▶ **TASK INPUTS**:

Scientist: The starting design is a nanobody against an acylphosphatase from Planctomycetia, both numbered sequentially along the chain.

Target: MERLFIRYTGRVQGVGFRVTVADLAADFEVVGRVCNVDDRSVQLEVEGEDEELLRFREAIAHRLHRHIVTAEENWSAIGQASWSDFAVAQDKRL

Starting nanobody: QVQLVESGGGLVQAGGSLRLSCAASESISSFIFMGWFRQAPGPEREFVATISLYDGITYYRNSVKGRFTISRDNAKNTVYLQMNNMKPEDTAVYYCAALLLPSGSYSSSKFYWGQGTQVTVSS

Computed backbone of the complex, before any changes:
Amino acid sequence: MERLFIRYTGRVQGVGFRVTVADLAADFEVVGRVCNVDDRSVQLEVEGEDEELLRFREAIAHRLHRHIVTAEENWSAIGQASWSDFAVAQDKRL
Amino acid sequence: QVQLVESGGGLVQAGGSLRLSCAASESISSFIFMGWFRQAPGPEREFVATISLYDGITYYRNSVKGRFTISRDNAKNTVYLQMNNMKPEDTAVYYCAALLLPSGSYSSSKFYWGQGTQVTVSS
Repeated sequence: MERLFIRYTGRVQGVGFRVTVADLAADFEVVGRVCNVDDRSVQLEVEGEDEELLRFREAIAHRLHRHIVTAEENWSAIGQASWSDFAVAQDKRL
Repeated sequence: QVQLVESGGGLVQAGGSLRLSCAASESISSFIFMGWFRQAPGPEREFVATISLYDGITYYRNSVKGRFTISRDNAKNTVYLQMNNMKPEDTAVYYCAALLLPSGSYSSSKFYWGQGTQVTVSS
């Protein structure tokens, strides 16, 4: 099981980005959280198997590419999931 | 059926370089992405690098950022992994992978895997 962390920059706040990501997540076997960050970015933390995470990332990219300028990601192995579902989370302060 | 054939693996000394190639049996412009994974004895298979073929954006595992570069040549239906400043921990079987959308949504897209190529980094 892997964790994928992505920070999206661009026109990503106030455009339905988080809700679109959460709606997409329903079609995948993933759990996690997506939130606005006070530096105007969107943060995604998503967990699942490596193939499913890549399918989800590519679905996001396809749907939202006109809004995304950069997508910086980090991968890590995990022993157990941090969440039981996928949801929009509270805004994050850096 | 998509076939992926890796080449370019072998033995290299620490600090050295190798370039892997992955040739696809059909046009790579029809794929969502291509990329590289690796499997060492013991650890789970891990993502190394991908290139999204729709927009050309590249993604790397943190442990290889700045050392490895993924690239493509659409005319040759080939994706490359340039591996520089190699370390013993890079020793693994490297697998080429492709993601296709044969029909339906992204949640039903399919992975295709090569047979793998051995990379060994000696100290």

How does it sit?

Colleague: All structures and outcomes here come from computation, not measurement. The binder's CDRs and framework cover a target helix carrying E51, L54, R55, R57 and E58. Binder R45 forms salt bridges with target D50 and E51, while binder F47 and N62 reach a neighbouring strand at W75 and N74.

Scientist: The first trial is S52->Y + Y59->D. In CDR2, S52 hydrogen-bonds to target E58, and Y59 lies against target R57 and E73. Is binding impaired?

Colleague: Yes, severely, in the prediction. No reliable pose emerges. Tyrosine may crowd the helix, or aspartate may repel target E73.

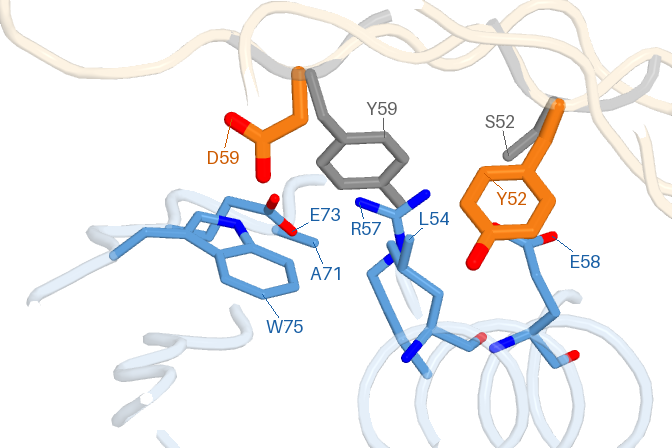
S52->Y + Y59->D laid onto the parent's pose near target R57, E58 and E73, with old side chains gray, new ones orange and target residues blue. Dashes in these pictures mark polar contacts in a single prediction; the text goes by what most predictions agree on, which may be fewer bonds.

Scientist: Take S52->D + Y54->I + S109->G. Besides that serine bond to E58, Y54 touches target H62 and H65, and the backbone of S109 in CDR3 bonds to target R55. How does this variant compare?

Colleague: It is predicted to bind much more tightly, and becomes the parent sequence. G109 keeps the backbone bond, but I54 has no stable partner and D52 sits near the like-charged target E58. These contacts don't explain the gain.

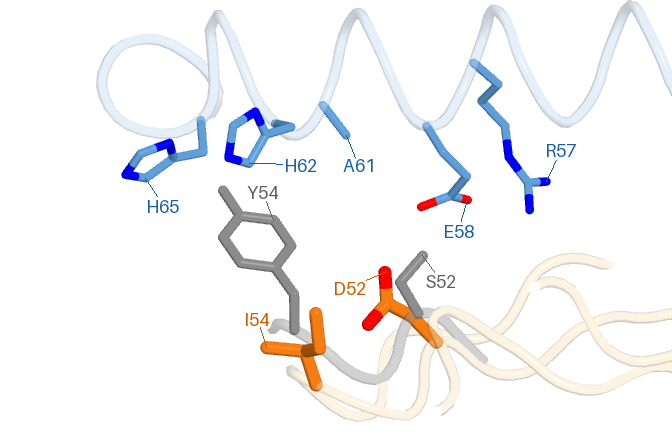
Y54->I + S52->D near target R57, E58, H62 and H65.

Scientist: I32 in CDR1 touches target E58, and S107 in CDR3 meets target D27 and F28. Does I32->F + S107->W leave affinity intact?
* * *
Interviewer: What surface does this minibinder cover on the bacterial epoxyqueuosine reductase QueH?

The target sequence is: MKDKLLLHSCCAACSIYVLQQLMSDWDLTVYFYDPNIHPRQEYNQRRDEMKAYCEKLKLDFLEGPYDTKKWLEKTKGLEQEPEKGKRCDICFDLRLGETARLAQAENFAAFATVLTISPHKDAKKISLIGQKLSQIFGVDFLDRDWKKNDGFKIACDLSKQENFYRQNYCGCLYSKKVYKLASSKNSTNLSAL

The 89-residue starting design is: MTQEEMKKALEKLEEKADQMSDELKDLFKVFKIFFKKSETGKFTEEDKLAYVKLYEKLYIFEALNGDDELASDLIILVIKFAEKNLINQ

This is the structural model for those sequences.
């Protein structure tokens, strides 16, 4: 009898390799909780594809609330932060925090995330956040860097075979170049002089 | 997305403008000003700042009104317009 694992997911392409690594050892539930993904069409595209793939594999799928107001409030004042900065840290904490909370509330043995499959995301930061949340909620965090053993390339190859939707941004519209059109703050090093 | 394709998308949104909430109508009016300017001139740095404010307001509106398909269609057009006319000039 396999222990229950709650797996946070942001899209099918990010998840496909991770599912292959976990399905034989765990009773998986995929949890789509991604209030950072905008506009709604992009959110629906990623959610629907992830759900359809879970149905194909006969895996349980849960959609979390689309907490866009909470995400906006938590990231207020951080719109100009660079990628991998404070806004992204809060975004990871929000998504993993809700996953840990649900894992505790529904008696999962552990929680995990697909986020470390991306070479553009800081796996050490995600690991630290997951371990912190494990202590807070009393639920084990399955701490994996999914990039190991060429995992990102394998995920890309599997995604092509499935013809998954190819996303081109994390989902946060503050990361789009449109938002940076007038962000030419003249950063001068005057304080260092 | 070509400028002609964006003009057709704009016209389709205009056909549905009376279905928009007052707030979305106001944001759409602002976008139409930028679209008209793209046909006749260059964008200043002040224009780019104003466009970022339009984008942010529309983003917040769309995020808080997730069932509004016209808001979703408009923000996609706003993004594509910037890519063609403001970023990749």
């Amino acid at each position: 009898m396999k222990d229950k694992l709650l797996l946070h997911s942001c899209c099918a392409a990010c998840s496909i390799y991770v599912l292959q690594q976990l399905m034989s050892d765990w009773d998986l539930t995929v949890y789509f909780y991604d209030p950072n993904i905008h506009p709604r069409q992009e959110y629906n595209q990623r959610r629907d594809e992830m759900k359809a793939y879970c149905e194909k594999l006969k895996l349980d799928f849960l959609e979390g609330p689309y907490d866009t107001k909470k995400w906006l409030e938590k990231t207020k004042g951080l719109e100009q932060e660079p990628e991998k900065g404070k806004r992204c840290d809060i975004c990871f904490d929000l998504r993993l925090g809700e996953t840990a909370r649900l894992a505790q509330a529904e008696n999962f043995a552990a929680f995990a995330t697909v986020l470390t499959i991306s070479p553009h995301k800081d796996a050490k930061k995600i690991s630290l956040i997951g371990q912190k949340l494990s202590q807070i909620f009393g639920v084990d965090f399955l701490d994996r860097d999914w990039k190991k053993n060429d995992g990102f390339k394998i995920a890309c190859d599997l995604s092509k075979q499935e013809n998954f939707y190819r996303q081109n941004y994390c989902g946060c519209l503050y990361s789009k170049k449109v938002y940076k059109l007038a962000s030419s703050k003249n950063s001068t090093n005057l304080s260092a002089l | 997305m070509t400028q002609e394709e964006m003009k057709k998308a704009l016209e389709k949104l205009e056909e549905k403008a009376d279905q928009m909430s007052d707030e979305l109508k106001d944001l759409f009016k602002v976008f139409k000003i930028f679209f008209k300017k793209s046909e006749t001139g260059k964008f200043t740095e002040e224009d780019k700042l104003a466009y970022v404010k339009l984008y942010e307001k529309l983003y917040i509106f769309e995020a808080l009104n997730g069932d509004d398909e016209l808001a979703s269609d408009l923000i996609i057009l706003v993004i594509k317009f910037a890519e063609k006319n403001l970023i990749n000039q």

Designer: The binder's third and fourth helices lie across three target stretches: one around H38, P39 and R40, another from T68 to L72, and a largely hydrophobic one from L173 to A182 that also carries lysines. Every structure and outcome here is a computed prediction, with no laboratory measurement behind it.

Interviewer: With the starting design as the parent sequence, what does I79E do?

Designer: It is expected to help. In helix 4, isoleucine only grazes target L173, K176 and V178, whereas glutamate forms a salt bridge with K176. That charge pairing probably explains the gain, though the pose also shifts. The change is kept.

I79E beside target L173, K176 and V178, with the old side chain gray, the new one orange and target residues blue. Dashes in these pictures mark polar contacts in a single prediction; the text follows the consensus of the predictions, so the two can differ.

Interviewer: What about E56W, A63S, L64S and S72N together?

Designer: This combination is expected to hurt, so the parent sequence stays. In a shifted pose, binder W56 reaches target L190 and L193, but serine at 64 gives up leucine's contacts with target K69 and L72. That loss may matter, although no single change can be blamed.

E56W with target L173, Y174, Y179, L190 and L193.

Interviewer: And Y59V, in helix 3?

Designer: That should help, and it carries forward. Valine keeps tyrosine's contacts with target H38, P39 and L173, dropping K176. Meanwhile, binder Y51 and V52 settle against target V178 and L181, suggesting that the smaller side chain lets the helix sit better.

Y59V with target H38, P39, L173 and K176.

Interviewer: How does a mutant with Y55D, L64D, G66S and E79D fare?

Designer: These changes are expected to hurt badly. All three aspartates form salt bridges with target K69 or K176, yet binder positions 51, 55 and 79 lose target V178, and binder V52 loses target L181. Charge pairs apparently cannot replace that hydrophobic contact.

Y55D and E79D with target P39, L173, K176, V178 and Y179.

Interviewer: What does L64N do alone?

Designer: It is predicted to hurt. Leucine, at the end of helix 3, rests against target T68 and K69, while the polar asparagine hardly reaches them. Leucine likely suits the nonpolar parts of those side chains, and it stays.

▶ **EXERCISE DIRECTIONS**:
If a line above contains the word "salt", it counts; state how many lines count, and nothing more.

▶ **YOUR RESPONSE**:
3